A similar technique has been previously documented in the mispositioning of coronary stents at the bifurcation⁸ also known as Crush and Culotte, but not in large venous trunks. In addition, Krasemann, in an in vitro study, demonstrated that dilation and over-dilation are possible through open cells with balloons of greater luminal diameter⁹.

In our case, SVCS is secondary to a contralateral stent misposition in the left toward the right brachiocephalic vein, associated to in-stent thrombosis related to stent decoupling; that is why we decided to perform this innovative technique.

Although we observed relief of the symptoms, we cannot consider it a technical success due to the loss of the guidewire and the need to repeat the procedure through another cell (strut), resulting in thrombosis.
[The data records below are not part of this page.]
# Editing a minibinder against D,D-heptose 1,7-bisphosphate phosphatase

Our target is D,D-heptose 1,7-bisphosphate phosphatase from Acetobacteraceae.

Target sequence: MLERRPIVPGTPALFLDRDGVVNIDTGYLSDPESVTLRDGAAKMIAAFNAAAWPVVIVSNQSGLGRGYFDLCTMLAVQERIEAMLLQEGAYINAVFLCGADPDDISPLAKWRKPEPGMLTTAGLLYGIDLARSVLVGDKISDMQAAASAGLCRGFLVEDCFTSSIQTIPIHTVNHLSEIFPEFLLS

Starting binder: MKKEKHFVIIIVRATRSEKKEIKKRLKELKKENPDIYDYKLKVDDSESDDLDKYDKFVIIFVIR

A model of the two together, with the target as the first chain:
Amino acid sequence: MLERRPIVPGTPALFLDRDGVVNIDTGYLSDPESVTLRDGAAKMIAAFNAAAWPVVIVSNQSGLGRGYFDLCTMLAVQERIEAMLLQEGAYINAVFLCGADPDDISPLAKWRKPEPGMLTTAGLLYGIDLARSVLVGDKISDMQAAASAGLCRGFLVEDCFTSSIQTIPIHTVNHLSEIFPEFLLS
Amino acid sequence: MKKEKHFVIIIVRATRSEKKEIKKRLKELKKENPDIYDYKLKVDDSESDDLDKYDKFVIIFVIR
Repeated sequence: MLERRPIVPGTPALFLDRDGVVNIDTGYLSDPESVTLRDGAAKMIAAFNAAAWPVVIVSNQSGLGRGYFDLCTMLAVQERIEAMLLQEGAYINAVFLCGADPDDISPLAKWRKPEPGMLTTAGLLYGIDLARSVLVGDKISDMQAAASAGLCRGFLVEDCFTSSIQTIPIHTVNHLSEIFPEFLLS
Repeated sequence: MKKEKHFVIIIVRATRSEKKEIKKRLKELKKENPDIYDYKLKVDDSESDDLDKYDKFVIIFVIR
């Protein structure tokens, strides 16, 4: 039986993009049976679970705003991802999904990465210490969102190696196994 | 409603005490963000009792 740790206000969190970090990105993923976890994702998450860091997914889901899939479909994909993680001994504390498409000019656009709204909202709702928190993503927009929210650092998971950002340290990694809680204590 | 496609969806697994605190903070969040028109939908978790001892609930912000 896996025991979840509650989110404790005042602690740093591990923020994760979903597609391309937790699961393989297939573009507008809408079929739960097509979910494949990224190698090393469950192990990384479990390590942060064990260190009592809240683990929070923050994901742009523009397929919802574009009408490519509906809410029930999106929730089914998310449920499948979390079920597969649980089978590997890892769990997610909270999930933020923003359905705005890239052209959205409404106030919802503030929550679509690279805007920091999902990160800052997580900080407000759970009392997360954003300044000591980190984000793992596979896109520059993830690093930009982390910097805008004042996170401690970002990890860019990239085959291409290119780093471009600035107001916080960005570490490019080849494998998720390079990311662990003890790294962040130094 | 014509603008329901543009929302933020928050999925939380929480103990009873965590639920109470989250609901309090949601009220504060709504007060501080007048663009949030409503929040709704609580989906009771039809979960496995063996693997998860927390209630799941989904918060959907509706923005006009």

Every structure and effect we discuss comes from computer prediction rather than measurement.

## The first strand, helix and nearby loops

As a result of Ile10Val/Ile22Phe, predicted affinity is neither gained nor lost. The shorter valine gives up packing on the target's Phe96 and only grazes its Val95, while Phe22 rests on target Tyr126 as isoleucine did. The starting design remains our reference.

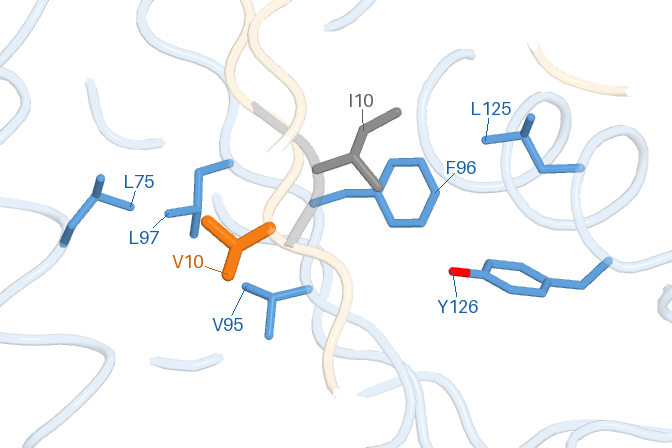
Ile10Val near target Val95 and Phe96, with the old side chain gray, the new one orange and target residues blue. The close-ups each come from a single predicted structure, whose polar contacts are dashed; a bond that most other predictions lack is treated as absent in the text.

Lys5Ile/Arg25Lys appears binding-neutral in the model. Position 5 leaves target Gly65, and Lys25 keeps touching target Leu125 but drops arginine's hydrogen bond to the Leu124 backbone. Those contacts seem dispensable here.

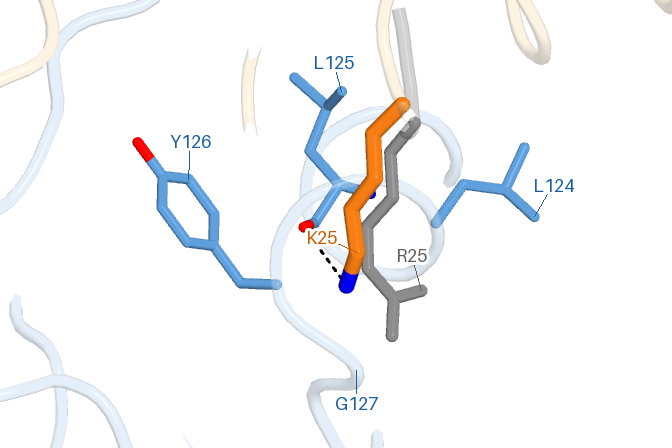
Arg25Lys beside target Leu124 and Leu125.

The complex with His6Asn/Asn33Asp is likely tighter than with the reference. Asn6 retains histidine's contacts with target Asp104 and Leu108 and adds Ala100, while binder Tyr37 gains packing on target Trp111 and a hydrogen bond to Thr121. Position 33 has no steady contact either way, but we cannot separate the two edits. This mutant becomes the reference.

Nonetheless, we did observe immediate clinical improvement after the disappearance of respiratory distress, immediate reduction of facial swelling, and stopping dependence on continuous positive airway pressure during nighttime rest.

We associated thrombosis with excessive surgical time (360 min), the need to repeat the procedure a second time, endothelial injury secondary to a port catheter, and the double chemotherapy administration for breast cancer and ovarian cancer, radiotherapy, and poor anticoagulation doses due to the 7 days evolution of a subcapsular renal hematoma. We did not decide to use suction devices resolving in-stent thrombosis because they were not available at that time, and we decided not to perform thrombolysis due to the recent history of left renal intracapsular hemorrhage; in addition, to the exhaustion of financial resources by the patient. Long-term oral treatment with Rivaroxaban and Ticagrelor 90 mg was indicated due to the personal history.

Conclusion

We will see an increase in the number of cases of iatrogenic SVCS. In our experience, crossing a guidewire through the struts of a previously placed stent to release a self-expanding stent and post-dilation of the cells is possible, with high technical and clinical success rates once the technique is improved, but still, proper studies are needed. Endovascular treatment is associated with few complications and rapid clinical improvement. And, it is a safe and effective method, with a short hospital stay even in an outpatient context, so we consider that it should always be the first option in thoracic vessels.